Records excerpted from a collection:
—————

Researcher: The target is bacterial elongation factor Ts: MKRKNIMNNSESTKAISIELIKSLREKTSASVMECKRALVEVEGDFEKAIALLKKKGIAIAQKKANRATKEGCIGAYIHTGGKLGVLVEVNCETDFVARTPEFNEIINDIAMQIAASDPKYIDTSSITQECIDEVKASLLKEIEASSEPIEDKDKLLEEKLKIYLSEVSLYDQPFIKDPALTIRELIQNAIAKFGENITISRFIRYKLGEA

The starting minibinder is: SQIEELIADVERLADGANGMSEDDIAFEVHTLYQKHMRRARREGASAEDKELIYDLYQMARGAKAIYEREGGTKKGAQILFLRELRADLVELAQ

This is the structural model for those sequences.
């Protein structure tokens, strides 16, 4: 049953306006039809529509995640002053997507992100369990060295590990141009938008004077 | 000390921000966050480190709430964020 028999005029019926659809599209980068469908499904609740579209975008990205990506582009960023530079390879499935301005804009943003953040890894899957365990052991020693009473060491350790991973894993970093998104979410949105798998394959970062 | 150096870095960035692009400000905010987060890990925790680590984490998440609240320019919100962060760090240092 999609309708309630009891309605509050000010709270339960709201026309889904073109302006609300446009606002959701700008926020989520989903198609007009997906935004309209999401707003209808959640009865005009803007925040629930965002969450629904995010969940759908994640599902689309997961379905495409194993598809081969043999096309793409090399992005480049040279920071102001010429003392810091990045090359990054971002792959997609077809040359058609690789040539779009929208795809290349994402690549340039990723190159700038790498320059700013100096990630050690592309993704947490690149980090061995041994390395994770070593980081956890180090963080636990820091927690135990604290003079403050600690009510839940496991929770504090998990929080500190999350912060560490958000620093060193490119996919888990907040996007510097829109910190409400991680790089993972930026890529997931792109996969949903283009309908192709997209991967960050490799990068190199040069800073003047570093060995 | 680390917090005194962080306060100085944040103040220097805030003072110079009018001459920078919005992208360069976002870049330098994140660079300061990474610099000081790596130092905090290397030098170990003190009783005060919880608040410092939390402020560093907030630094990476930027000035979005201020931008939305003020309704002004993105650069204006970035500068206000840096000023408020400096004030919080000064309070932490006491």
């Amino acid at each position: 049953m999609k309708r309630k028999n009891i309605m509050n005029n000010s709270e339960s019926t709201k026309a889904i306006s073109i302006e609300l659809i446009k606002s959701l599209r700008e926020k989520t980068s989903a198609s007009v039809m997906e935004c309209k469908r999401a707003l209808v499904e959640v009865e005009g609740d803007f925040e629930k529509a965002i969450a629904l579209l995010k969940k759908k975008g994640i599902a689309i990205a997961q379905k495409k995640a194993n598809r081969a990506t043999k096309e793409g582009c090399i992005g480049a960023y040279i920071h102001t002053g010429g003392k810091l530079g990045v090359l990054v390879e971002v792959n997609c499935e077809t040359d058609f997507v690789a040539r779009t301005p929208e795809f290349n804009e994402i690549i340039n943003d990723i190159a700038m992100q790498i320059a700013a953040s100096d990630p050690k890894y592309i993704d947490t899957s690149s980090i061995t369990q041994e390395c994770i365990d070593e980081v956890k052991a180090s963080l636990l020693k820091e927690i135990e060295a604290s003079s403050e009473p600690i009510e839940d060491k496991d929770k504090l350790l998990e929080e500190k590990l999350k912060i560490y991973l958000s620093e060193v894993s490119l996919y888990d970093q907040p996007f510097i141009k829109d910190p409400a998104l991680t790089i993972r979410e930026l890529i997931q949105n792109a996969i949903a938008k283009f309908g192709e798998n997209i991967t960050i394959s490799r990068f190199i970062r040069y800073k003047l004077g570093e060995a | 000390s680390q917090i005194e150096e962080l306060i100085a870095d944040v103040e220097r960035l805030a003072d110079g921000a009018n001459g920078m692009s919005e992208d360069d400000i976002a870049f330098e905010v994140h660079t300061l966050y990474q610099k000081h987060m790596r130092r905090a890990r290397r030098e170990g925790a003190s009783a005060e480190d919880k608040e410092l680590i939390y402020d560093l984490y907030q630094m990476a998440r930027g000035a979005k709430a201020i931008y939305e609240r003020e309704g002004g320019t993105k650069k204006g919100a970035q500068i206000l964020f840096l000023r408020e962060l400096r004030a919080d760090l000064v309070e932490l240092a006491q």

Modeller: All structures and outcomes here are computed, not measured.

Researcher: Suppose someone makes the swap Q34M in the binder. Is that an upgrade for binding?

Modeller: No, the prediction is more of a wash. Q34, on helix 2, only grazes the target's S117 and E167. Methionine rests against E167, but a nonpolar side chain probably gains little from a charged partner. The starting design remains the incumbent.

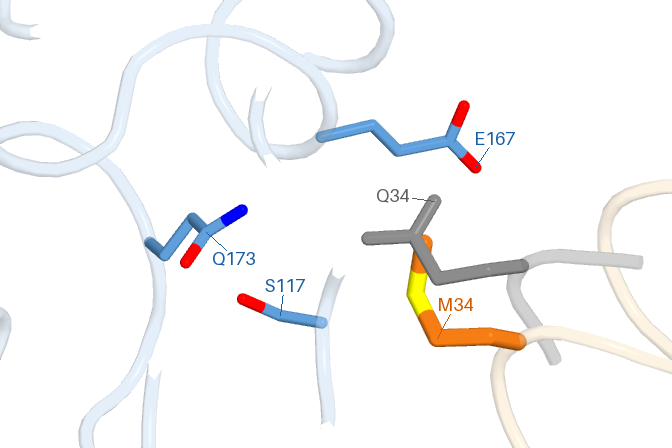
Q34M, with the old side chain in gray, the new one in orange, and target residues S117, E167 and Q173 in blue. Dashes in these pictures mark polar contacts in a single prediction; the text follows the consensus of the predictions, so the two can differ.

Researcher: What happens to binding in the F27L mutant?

—————

Task brief:
A faithful, word-for-word copy of the records above, pictures left out, is the answer.

Worked solution:
Researcher: The target is bacterial elongation factor Ts: MKRKNIMNNSESTKAISIELIKSLREKTSASVMECKRALVEVEGDFEKAIALLKKKGIAIAQKKANRATKEGCIGAYIHTGGKLGVLVEVNCETDFVARTPEFNEIINDIAMQIAASDPKYIDTSSITQECIDEVKASLLKEIEASSEPIEDKDKLLEEKLKIYLSEVSLYDQPFIKDPALTIRELIQNAIAKFGENITISRFIRYKLGEA

The starting minibinder is: SQIEELIADVERLADGANGMSEDDIAFEVHTLYQKHMRRARREGASAEDKELIYDLYQMARGAKAIYEREGGTKKGAQILFLRELRADLVELAQ

This is the structural model for those sequences.
């Protein structure tokens, strides 16, 4: 049953306006039809529509995640002053997507992100369990060295590990141009938008004077 | 000390921000966050480190709430964020 028999005029019926659809599209980068469908499904609740579209975008990205990506582009960023530079390879499935301005804009943003953040890894899957365990052991020693009473060491350790991973894993970093998104979410949105798998394959970062 | 150096870095960035692009400000905010987060890990925790680590984490998440609240320019919100962060760090240092 999609309708309630009891309605509050000010709270339960709201026309889904073109302006609300446009606002959701700008926020989520989903198609007009997906935004309209999401707003209808959640009865005009803007925040629930965002969450629904995010969940759908994640599902689309997961379905495409194993598809081969043999096309793409090399992005480049040279920071102001010429003392810091990045090359990054971002792959997609077809040359058609690789040539779009929208795809290349994402690549340039990723190159700038790498320059700013100096990630050690592309993704947490690149980090061995041994390395994770070593980081956890180090963080636990820091927690135990604290003079403050600690009510839940496991929770504090998990929080500190999350912060560490958000620093060193490119996919888990907040996007510097829109910190409400991680790089993972930026890529997931792109996969949903283009309908192709997209991967960050490799990068190199040069800073003047570093060995 | 680390917090005194962080306060100085944040103040220097805030003072110079009018001459920078919005992208360069976002870049330098994140660079300061990474610099000081790596130092905090290397030098170990003190009783005060919880608040410092939390402020560093907030630094990476930027000035979005201020931008939305003020309704002004993105650069204006970035500068206000840096000023408020400096004030919080000064309070932490006491």
């Amino acid at each position: 049953m999609k309708r309630k028999n009891i309605m509050n005029n000010s709270e339960s019926t709201k026309a889904i306006s073109i302006e609300l659809i446009k606002s959701l599209r700008e926020k989520t980068s989903a198609s007009v039809m997906e935004c309209k469908r999401a707003l209808v499904e959640v009865e005009g609740d803007f925040e629930k529509a965002i969450a629904l579209l995010k969940k759908k975008g994640i599902a689309i990205a997961q379905k495409k995640a194993n598809r081969a990506t043999k096309e793409g582009c090399i992005g480049a960023y040279i920071h102001t002053g010429g003392k810091l530079g990045v090359l990054v390879e971002v792959n997609c499935e077809t040359d058609f997507v690789a040539r779009t301005p929208e795809f290349n804009e994402i690549i340039n943003d990723i190159a700038m992100q790498i320059a700013a953040s100096d990630p050690k890894y592309i993704d947490t899957s690149s980090i061995t369990q041994e390395c994770i365990d070593e980081v956890k052991a180090s963080l636990l020693k820091e927690i135990e060295a604290s003079s403050e009473p600690i009510e839940d060491k496991d929770k504090l350790l998990e929080e500190k590990l999350k912060i560490y991973l958000s620093e060193v894993s490119l996919y888990d970093q907040p996007f510097i141009k829109d910190p409400a998104l991680t790089i993972r979410e930026l890529i997931q949105n792109a996969i949903a938008k283009f309908g192709e798998n997209i991967t960050i394959s490799r990068f190199i970062r040069y800073k003047l004077g570093e060995a | 000390s680390q917090i005194e150096e962080l306060i100085a870095d944040v103040e220097r960035l805030a003072d110079g921000a009018n001459g920078m692009s919005e992208d360069d400000i976002a870049f330098e905010v994140h660079t300061l966050y990474q610099k000081h987060m790596r130092r905090a890990r290397r030098e170990g925790a003190s009783a005060e480190d919880k608040e410092l680590i939390y402020d560093l984490y907030q630094m990476a998440r930027g000035a979005k709430a201020i931008y939305e609240r003020e309704g002004g320019t993105k650069k204006g919100a970035q500068i206000l964020f840096l000023r408020e962060l400096r004030a919080d760090l000064v309070e932490l240092a006491q």

Modeller: All structures and outcomes here are computed, not measured.

Researcher: Suppose someone makes the swap Q34M in the binder. Is that an upgrade for binding?

Modeller: No, the prediction is more of a wash. Q34, on helix 2, only grazes the target's S117 and E167. Methionine rests against E167, but a nonpolar side chain probably gains little from a charged partner. The starting design remains the incumbent.

Q34M, with the old side chain in gray, the new one in orange, and target residues S117, E167 and Q173 in blue. Dashes in these pictures mark polar contacts in a single prediction; the text follows the consensus of the predictions, so the two can differ.

Researcher: What happens to binding in the F27L mutant?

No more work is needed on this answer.